First consider the sizes of the shoes when you build a shoe rack. A wood remnant with corresponding rows of holes and plug-in retaining strip helps to find out the optimal distances for cord indent and exit for the rubber cord to the retaining strip.
Each wooden panel is suitable for the construction of the boards. If it is to be painted, MDF is a good place to be. Those who opt for a wood grain are well advised with multiplex (multilayer plywood) beech or birch. For the stiffening of the plate and as a spacer to the wall, 2 cm thick strips come to the back. Strips or aluminium angles at the front serve as slip brakes for the shoe heels. The 8 mm thick rubber ropes for holding the shoe tips are not available in every hardware store. Do not cut the cord too short, prefer to use a long piece for several pairs.
Record positions for the support strips and screw holes as well as the holes for the rubber rope and the wall mounting.
Using the drill rig to produce holes and constantly deep sinkholes for the rubber rope. Wood drill: 9 mm for the rubber band, 6 mm for wall mounting and 4 mm for screwing the support strips (3.5 mm Spax screws).
After sanding (60s grain) of the edges and surfaces apply three to four times clear varnish. Perform fine intermediate sanding with 220 grit.
On the back of the plate, 3.5 cm from the edge of the edge are screwed on to the top and side of the distance bars.
Fix the painted support strips with clamps and screw them through the plate from behind.
Tip! When cutting the rubber rope, a sheath with adhesive tape prevents the ends of the ropefroms from stretching.
The adhesive tape makes threading easier. Knot the ends on the back.
The holes for wall mounting are covered by the rubber rope.
An absurd idea?
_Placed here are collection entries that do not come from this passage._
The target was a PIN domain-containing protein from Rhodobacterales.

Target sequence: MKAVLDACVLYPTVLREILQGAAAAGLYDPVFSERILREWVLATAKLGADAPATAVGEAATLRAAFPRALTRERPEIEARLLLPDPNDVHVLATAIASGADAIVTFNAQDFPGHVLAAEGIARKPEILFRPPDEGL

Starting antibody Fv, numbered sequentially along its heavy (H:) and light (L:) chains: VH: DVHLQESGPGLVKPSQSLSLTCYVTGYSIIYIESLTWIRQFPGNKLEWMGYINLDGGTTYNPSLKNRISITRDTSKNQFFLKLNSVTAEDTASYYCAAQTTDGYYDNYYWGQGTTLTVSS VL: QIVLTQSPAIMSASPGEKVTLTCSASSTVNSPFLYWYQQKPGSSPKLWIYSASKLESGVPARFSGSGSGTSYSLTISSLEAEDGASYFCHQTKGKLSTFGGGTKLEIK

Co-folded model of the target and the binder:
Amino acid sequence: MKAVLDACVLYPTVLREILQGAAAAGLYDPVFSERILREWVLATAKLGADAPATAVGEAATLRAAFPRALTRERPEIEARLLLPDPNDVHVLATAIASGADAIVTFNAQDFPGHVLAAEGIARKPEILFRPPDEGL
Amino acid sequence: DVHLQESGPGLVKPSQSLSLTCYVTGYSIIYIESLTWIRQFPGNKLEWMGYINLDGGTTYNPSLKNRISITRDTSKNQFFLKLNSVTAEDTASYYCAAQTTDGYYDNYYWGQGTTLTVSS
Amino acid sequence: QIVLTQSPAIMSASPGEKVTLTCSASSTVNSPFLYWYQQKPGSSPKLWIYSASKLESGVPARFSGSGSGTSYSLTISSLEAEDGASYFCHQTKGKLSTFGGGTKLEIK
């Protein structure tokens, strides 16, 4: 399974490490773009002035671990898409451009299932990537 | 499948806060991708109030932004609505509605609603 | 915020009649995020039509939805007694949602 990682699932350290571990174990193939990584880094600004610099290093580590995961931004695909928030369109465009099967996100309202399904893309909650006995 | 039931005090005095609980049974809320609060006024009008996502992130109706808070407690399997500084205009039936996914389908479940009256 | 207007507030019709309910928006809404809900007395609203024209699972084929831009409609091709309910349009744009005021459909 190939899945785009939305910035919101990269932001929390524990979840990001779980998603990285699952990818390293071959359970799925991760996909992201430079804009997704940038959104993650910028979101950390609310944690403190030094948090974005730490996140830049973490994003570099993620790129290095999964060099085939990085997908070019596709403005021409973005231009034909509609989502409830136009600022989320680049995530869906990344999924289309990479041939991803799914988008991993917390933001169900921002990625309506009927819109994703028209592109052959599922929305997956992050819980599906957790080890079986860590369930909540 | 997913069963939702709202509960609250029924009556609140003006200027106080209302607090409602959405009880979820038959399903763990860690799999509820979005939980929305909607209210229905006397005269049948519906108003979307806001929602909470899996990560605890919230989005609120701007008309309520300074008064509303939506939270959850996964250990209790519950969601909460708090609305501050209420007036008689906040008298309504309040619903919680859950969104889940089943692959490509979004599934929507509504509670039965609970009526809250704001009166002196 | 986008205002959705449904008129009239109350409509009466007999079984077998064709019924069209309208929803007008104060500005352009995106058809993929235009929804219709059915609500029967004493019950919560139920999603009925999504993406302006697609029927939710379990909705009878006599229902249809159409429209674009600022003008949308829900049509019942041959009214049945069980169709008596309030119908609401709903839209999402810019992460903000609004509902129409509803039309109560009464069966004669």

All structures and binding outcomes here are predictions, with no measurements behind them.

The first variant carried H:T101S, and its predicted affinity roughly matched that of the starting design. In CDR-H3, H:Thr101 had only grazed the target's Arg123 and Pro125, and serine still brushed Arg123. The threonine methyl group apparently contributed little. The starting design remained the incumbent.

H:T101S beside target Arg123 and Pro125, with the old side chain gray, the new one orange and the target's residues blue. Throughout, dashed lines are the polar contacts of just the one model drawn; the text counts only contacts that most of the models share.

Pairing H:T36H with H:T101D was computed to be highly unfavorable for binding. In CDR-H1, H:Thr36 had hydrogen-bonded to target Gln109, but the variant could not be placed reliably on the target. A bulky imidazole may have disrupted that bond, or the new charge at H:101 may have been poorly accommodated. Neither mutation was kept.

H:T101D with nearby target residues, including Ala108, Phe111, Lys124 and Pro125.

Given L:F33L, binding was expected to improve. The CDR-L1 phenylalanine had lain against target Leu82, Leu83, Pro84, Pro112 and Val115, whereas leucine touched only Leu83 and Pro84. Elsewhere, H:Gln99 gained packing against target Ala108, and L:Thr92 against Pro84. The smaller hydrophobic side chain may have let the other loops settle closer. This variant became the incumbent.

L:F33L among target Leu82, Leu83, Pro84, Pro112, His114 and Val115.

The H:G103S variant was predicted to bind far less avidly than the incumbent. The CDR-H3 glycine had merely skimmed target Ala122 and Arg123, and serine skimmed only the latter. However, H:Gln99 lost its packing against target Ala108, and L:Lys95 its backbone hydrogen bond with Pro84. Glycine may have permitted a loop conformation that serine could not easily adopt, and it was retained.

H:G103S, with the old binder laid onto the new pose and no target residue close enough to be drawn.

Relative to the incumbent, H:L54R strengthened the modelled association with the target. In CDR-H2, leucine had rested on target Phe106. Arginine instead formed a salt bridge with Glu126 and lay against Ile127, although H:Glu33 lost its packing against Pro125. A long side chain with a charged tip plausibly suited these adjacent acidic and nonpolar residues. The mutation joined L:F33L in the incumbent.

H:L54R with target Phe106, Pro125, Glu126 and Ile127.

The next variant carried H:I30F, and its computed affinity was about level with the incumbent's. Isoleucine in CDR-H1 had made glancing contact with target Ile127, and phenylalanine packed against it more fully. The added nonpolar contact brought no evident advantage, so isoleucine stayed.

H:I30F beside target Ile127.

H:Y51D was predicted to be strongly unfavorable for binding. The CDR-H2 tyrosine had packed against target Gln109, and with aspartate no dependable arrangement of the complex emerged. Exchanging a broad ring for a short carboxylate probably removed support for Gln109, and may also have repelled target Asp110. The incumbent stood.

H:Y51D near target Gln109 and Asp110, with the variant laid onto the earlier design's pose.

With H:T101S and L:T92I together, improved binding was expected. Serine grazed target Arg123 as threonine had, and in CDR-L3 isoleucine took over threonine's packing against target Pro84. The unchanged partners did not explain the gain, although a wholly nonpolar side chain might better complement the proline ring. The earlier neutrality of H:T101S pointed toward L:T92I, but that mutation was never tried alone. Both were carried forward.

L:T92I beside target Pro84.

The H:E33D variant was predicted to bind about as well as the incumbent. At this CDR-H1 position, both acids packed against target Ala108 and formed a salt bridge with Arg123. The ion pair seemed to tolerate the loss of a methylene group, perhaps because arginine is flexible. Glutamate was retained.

Footprints made of adhesive foil clearly indicate that a few shoes are on the way.
Foil instead of coloured varnish for the surface
After the adhesive film has been applied, the rope holes are exposed with a perforated iron (13 mm). Then lower slightly so that there are clean drilling edges and the rubber band is easier to thread. In the area of the aluminium angle profiles, a film strip about 15 mm wide is cut out by cutter and ruler. This substrate serves as a safe contact surface for adhesive. Since the aluminium profile is 20 mm wide, the cut-out is completely covered.